#### Task item
The data should be written out in full, exactly as it stands, and the pictures dropped.

Extracted records

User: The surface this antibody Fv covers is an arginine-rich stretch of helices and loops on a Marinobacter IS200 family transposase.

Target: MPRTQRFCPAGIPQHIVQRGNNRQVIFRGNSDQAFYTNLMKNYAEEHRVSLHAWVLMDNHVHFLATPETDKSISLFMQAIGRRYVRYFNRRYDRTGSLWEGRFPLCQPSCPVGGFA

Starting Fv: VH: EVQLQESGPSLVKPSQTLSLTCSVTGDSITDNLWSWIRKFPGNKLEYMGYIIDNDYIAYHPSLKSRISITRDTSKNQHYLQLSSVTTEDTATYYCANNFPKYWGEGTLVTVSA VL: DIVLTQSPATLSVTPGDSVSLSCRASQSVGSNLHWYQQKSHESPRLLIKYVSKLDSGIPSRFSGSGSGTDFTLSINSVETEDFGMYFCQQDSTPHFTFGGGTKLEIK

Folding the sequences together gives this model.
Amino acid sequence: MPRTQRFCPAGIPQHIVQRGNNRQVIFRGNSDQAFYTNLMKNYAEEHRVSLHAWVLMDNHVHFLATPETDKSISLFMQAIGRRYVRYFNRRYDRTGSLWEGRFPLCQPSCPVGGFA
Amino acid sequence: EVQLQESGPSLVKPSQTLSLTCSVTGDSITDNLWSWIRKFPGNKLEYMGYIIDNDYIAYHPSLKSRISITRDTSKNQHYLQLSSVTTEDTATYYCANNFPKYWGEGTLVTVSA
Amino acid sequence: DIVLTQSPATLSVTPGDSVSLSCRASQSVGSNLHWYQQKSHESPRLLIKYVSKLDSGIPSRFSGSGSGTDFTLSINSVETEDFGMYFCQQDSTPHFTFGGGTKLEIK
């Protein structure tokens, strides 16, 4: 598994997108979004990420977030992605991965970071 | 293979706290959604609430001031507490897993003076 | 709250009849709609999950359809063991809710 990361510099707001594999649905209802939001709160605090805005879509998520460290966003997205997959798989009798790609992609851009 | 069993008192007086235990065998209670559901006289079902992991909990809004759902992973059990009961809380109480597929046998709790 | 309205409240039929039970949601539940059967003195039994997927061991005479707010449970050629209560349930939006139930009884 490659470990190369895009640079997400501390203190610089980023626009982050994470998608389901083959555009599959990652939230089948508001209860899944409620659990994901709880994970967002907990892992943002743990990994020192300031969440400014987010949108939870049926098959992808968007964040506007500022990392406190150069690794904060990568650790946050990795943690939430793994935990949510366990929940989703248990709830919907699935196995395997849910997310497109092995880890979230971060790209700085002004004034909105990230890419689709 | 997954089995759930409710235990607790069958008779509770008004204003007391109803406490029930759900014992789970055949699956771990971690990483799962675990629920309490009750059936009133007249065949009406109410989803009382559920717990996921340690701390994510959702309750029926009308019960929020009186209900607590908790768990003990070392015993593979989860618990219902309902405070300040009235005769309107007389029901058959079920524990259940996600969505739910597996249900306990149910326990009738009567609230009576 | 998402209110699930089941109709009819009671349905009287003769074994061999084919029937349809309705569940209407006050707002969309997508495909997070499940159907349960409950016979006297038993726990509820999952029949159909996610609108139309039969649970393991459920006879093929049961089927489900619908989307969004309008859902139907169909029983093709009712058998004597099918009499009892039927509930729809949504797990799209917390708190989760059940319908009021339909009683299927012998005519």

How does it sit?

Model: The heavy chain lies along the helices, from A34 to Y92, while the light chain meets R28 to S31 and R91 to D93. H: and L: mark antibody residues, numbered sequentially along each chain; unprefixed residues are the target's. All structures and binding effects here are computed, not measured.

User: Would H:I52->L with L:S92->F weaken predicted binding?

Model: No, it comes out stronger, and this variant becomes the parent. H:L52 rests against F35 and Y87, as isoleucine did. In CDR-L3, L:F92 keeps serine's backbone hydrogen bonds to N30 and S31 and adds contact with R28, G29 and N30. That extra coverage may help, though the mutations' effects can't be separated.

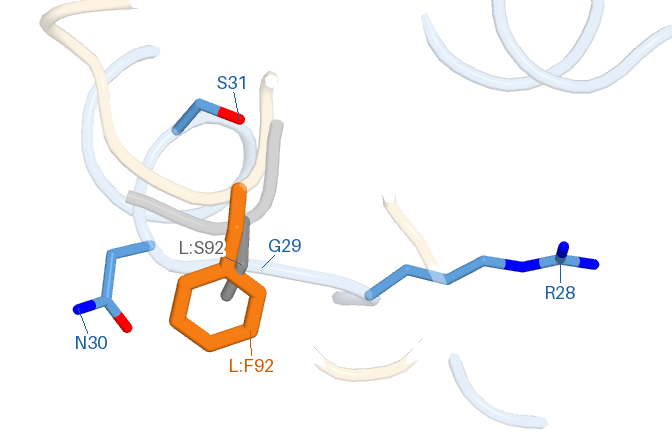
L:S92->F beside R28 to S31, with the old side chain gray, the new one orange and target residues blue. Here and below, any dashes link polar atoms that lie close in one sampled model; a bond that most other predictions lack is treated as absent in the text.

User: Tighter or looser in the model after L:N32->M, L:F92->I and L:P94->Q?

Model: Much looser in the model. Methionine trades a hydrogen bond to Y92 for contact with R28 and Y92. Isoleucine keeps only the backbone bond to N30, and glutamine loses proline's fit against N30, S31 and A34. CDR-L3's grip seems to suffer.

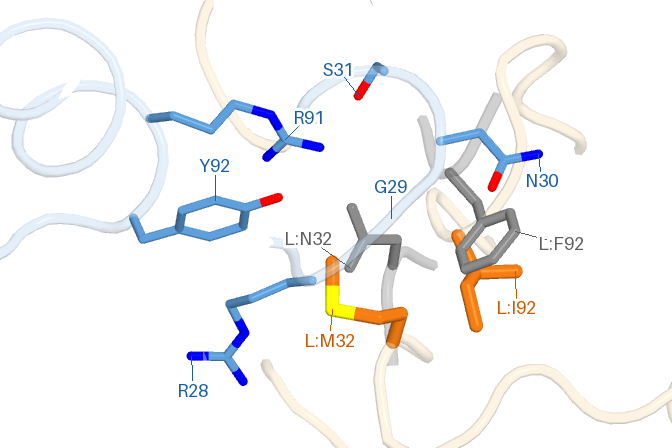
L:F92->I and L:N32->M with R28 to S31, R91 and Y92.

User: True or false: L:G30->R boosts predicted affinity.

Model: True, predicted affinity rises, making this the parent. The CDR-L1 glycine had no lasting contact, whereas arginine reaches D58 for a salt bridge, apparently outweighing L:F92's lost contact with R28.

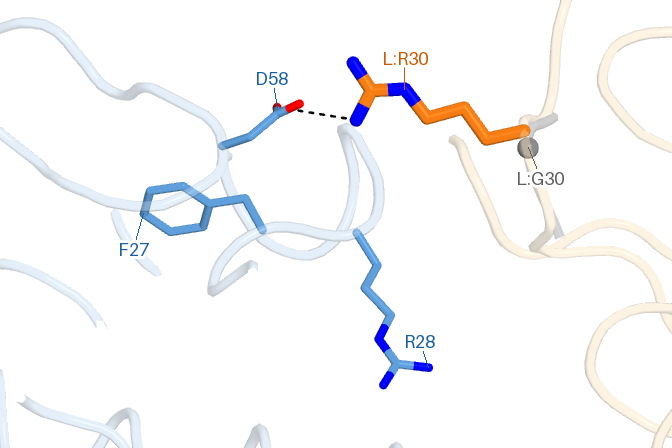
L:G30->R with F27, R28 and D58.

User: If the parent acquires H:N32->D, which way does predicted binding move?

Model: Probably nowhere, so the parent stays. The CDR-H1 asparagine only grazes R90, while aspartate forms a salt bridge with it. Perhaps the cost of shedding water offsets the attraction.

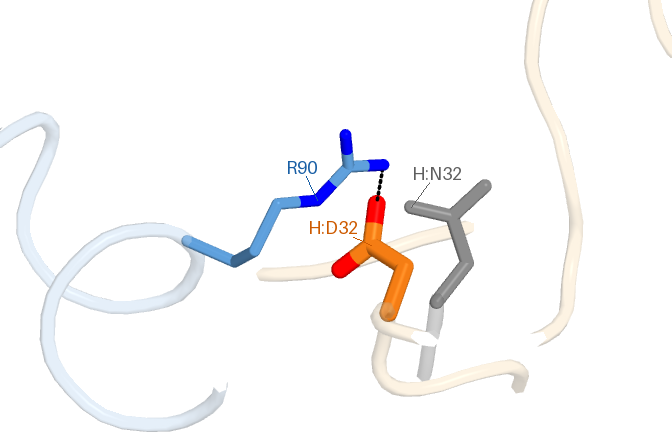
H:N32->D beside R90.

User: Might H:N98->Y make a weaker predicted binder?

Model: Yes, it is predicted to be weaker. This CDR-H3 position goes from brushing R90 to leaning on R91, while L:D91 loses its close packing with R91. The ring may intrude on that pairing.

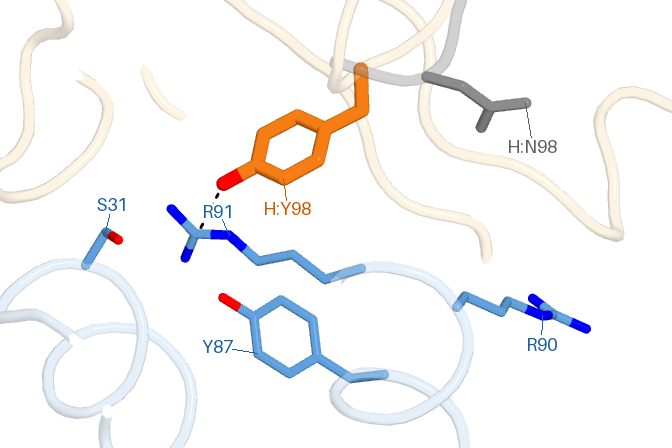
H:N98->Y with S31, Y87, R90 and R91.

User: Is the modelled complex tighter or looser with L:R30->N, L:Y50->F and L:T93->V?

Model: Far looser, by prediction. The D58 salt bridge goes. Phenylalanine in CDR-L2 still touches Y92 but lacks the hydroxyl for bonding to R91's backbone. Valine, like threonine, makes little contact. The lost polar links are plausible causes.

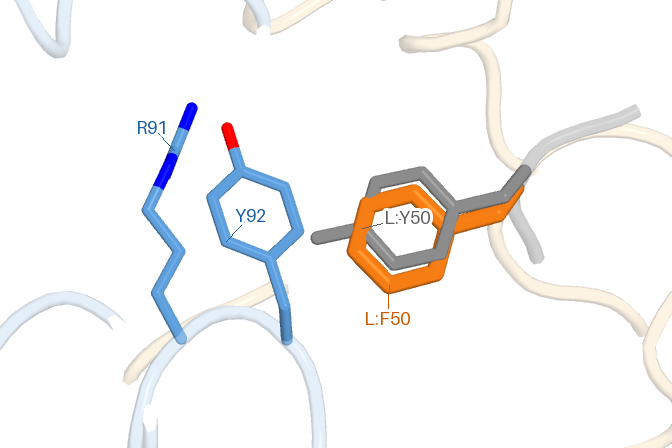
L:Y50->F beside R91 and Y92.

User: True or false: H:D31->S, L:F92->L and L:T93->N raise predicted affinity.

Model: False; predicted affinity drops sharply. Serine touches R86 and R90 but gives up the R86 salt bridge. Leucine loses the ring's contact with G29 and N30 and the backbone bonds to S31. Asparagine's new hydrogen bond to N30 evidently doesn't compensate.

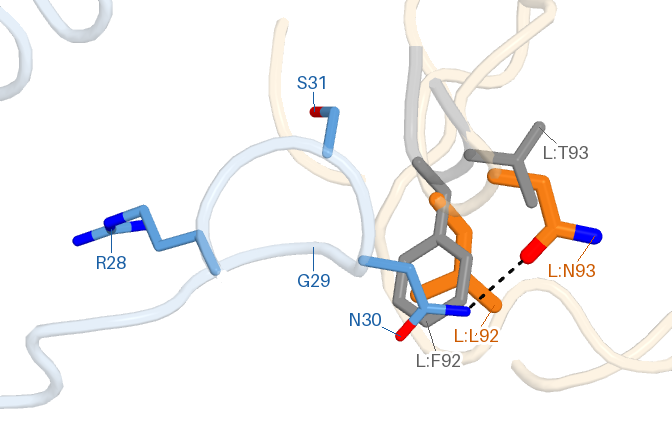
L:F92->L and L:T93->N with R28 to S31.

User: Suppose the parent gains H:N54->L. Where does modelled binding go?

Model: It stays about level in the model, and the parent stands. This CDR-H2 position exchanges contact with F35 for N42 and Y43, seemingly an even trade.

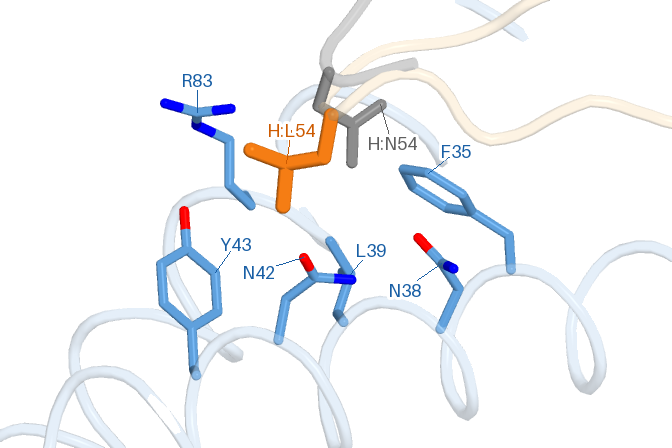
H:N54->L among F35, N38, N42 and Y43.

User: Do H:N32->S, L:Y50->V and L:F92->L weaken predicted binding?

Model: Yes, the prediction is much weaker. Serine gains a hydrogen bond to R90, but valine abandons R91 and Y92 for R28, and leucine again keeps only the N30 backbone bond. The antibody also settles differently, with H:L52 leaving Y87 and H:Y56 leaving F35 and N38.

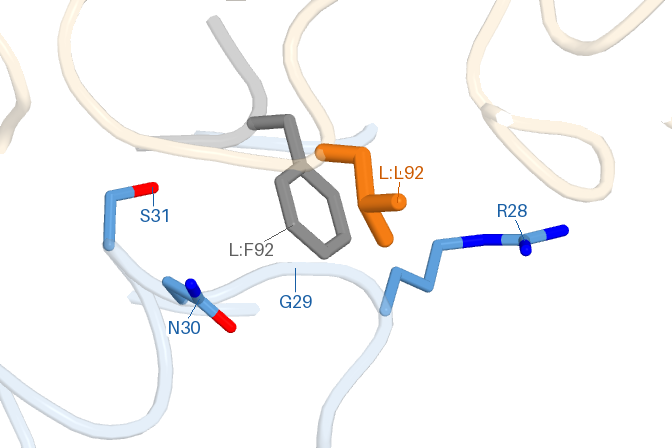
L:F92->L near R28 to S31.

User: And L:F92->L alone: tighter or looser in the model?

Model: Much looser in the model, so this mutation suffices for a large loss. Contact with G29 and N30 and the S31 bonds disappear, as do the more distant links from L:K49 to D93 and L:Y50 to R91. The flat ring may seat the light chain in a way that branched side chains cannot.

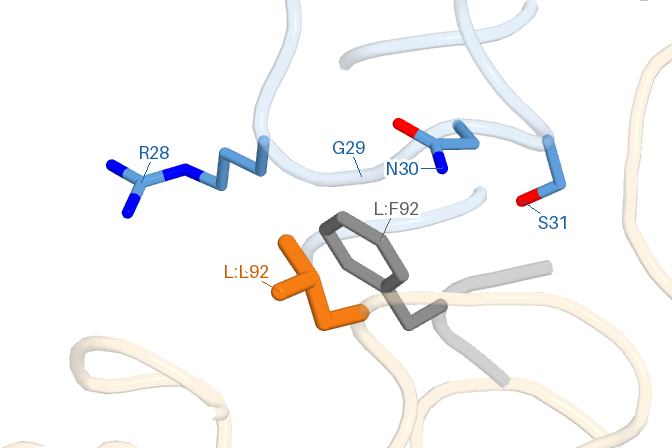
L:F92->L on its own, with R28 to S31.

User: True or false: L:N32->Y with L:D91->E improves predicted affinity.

#### Answer box
User: The surface this antibody Fv covers is an arginine-rich stretch of helices and loops on a Marinobacter IS200 family transposase.

Target: MPRTQRFCPAGIPQHIVQRGNNRQVIFRGNSDQAFYTNLMKNYAEEHRVSLHAWVLMDNHVHFLATPETDKSISLFMQAIGRRYVRYFNRRYDRTGSLWEGRFPLCQPSCPVGGFA

Starting Fv: VH: EVQLQESGPSLVKPSQTLSLTCSVTGDSITDNLWSWIRKFPGNKLEYMGYIIDNDYIAYHPSLKSRISITRDTSKNQHYLQLSSVTTEDTATYYCANNFPKYWGEGTLVTVSA VL: DIVLTQSPATLSVTPGDSVSLSCRASQSVGSNLHWYQQKSHESPRLLIKYVSKLDSGIPSRFSGSGSGTDFTLSINSVETEDFGMYFCQQDSTPHFTFGGGTKLEIK

Folding the sequences together gives this model.
Amino acid sequence: MPRTQRFCPAGIPQHIVQRGNNRQVIFRGNSDQAFYTNLMKNYAEEHRVSLHAWVLMDNHVHFLATPETDKSISLFMQAIGRRYVRYFNRRYDRTGSLWEGRFPLCQPSCPVGGFA
Amino acid sequence: EVQLQESGPSLVKPSQTLSLTCSVTGDSITDNLWSWIRKFPGNKLEYMGYIIDNDYIAYHPSLKSRISITRDTSKNQHYLQLSSVTTEDTATYYCANNFPKYWGEGTLVTVSA
Amino acid sequence: DIVLTQSPATLSVTPGDSVSLSCRASQSVGSNLHWYQQKSHESPRLLIKYVSKLDSGIPSRFSGSGSGTDFTLSINSVETEDFGMYFCQQDSTPHFTFGGGTKLEIK
């Protein structure tokens, strides 16, 4: 598994997108979004990420977030992605991965970071 | 293979706290959604609430001031507490897993003076 | 709250009849709609999950359809063991809710 990361510099707001594999649905209802939001709160605090805005879509998520460290966003997205997959798989009798790609992609851009 | 069993008192007086235990065998209670559901006289079902992991909990809004759902992973059990009961809380109480597929046998709790 | 309205409240039929039970949601539940059967003195039994997927061991005479707010449970050629209560349930939006139930009884 490659470990190369895009640079997400501390203190610089980023626009982050994470998608389901083959555009599959990652939230089948508001209860899944409620659990994901709880994970967002907990892992943002743990990994020192300031969440400014987010949108939870049926098959992808968007964040506007500022990392406190150069690794904060990568650790946050990795943690939430793994935990949510366990929940989703248990709830919907699935196995395997849910997310497109092995880890979230971060790209700085002004004034909105990230890419689709 | 997954089995759930409710235990607790069958008779509770008004204003007391109803406490029930759900014992789970055949699956771990971690990483799962675990629920309490009750059936009133007249065949009406109410989803009382559920717990996921340690701390994510959702309750029926009308019960929020009186209900607590908790768990003990070392015993593979989860618990219902309902405070300040009235005769309107007389029901058959079920524990259940996600969505739910597996249900306990149910326990009738009567609230009576 | 998402209110699930089941109709009819009671349905009287003769074994061999084919029937349809309705569940209407006050707002969309997508495909997070499940159907349960409950016979006297038993726990509820999952029949159909996610609108139309039969649970393991459920006879093929049961089927489900619908989307969004309008859902139907169909029983093709009712058998004597099918009499009892039927509930729809949504797990799209917390708190989760059940319908009021339909009683299927012998005519």

How does it sit?

Model: The heavy chain lies along the helices, from A34 to Y92, while the light chain meets R28 to S31 and R91 to D93. H: and L: mark antibody residues, numbered sequentially along each chain; unprefixed residues are the target's. All structures and binding effects here are computed, not measured.

User: Would H:I52->L with L:S92->F weaken predicted binding?

Model: No, it comes out stronger, and this variant becomes the parent. H:L52 rests against F35 and Y87, as isoleucine did. In CDR-L3, L:F92 keeps serine's backbone hydrogen bonds to N30 and S31 and adds contact with R28, G29 and N30. That extra coverage may help, though the mutations' effects can't be separated.

L:S92->F beside R28 to S31, with the old side chain gray, the new one orange and target residues blue. Here and below, any dashes link polar atoms that lie close in one sampled model; a bond that most other predictions lack is treated as absent in the text.

User: Tighter or looser in the model after L:N32->M, L:F92->I and L:P94->Q?

Model: Much looser in the model. Methionine trades a hydrogen bond to Y92 for contact with R28 and Y92. Isoleucine keeps only the backbone bond to N30, and glutamine loses proline's fit against N30, S31 and A34. CDR-L3's grip seems to suffer.

L:F92->I and L:N32->M with R28 to S31, R91 and Y92.

User: True or false: L:G30->R boosts predicted affinity.

Model: True, predicted affinity rises, making this the parent. The CDR-L1 glycine had no lasting contact, whereas arginine reaches D58 for a salt bridge, apparently outweighing L:F92's lost contact with R28.

L:G30->R with F27, R28 and D58.

User: If the parent acquires H:N32->D, which way does predicted binding move?

Model: Probably nowhere, so the parent stays. The CDR-H1 asparagine only grazes R90, while aspartate forms a salt bridge with it. Perhaps the cost of shedding water offsets the attraction.

H:N32->D beside R90.

User: Might H:N98->Y make a weaker predicted binder?

Model: Yes, it is predicted to be weaker. This CDR-H3 position goes from brushing R90 to leaning on R91, while L:D91 loses its close packing with R91. The ring may intrude on that pairing.

H:N98->Y with S31, Y87, R90 and R91.

User: Is the modelled complex tighter or looser with L:R30->N, L:Y50->F and L:T93->V?

Model: Far looser, by prediction. The D58 salt bridge goes. Phenylalanine in CDR-L2 still touches Y92 but lacks the hydroxyl for bonding to R91's backbone. Valine, like threonine, makes little contact. The lost polar links are plausible causes.

L:Y50->F beside R91 and Y92.

User: True or false: H:D31->S, L:F92->L and L:T93->N raise predicted affinity.

Model: False; predicted affinity drops sharply. Serine touches R86 and R90 but gives up the R86 salt bridge. Leucine loses the ring's contact with G29 and N30 and the backbone bonds to S31. Asparagine's new hydrogen bond to N30 evidently doesn't compensate.

L:F92->L and L:T93->N with R28 to S31.

User: Suppose the parent gains H:N54->L. Where does modelled binding go?

Model: It stays about level in the model, and the parent stands. This CDR-H2 position exchanges contact with F35 for N42 and Y43, seemingly an even trade.

H:N54->L among F35, N38, N42 and Y43.

User: Do H:N32->S, L:Y50->V and L:F92->L weaken predicted binding?

Model: Yes, the prediction is much weaker. Serine gains a hydrogen bond to R90, but valine abandons R91 and Y92 for R28, and leucine again keeps only the N30 backbone bond. The antibody also settles differently, with H:L52 leaving Y87 and H:Y56 leaving F35 and N38.

L:F92->L near R28 to S31.

User: And L:F92->L alone: tighter or looser in the model?

Model: Much looser in the model, so this mutation suffices for a large loss. Contact with G29 and N30 and the S31 bonds disappear, as do the more distant links from L:K49 to D93 and L:Y50 to R91. The flat ring may seat the light chain in a way that branched side chains cannot.

L:F92->L on its own, with R28 to S31.

User: True or false: L:N32->Y with L:D91->E improves predicted affinity.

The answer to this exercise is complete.